We’ve identified the 14 most important factors for retirees to consider when sizing up a potential expat haven.
We call these our Key Relocation Criteria, and we use them to measure the performance of the havens included in this index and produce the final ranking.
The Key Relocation Criteria include:
- Cost Of Living
- Climate
- Health Care
- Entertainment
- Recreation
- English Spoken
- Expat Community
- Infrastructure (including Internet, Electricity, and Domestic Access)
- Access To North America
- Environmental Factors
- Crime
- Real Estate Restrictions
- Residency
- Taxes
With that in mind, following are some of the most beautiful, welcoming, and safe havens that offer compelling lifestyle opportunities in Central and South America…
#4: Colombia, The Best Health Care In Latin America With Diverse Lifestyle Opportunities
Colombia lies where the Andes converge with the Pacific and the Caribbean, providing a dramatically beautiful country with two coasts and lots of geographic and cultural diversity along with strong regional identities. It’s considered the second most biodiverse country in the world after Brazil.

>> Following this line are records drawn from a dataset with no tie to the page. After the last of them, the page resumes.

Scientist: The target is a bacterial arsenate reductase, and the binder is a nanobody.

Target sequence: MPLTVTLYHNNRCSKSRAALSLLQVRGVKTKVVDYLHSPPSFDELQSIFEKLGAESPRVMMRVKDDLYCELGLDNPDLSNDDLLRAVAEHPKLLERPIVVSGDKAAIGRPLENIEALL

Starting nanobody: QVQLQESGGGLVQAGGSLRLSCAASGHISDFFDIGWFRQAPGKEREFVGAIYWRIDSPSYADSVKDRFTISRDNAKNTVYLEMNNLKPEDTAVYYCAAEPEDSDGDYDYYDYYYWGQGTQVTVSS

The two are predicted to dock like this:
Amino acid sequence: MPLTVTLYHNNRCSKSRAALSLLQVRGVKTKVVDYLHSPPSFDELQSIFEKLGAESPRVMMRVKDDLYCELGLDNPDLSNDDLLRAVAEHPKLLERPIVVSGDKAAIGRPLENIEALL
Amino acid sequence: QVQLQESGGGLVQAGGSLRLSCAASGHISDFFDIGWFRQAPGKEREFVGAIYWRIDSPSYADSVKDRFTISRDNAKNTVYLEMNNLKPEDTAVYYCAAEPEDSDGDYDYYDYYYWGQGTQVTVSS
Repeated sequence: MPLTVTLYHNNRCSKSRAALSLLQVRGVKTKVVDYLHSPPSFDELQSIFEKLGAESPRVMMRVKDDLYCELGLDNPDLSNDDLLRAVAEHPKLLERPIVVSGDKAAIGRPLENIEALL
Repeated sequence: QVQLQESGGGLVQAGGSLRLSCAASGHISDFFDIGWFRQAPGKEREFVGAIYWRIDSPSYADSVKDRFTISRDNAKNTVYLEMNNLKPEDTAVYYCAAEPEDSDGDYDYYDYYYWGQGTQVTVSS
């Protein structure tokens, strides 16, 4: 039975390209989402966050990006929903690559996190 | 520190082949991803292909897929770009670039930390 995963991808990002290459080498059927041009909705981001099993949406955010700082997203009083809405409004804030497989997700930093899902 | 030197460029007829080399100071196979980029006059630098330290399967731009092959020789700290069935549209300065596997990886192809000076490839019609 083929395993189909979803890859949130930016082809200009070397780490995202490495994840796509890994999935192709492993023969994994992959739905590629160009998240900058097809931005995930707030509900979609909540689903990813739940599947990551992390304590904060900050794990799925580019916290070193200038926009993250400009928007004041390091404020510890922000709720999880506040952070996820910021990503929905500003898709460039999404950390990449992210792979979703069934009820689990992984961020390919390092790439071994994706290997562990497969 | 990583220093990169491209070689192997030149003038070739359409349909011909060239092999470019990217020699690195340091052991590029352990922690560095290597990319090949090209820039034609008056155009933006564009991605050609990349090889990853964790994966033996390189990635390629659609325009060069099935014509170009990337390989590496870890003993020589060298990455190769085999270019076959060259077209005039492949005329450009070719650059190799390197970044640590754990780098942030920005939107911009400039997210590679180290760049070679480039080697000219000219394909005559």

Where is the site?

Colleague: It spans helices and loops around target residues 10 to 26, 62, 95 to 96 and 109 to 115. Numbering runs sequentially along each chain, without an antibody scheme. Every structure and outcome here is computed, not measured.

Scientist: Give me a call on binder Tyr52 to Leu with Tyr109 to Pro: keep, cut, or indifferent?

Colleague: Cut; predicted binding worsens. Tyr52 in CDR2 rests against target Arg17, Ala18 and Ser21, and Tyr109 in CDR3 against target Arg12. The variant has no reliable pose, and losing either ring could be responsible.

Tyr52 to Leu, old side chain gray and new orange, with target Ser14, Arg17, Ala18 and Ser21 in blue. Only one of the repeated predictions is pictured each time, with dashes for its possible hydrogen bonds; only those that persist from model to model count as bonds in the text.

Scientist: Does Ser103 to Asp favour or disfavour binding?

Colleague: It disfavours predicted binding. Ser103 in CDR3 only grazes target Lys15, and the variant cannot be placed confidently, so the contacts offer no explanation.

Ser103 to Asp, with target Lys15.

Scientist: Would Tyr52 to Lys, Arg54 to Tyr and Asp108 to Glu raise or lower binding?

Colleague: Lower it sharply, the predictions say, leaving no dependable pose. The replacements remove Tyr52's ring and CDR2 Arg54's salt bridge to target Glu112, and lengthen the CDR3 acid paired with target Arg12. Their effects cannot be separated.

With a population of about 50 million, Colombia has the third largest economy in South America, after Brazil and Argentina. The World Bank ranks Colombia as the #1 country in Latin America and the #6 country in the entire world for investor protection (that’s better than the United States).
This country offers great diversity, from the world-class colonial city of Cartagena to smaller Spanish-colonial towns… from international-class cities, including and especially Medellín, to mountain villages and fincas… plus great beaches, too.
Health care in Colombia is world-class, but it’ll cost you only 1/4 or less of what you’d pay in the United States… and, yes, plenty of English-speaking doctors can be found in the cities.
Plus, the strength of the U.S. dollar (as well as Canadian dollar, to a lesser extent) is adding even more bargaining power to the already low cost of living… you can lock in the historic rate by purchasing a property or opening a bank account.
The visa process is quick and cheap: You can qualify as a pensioner with an income of only $810 a month… or you can invest as little as $27,700 to obtain an investor visa. The clincher? You don’t even need to hire a lawyer.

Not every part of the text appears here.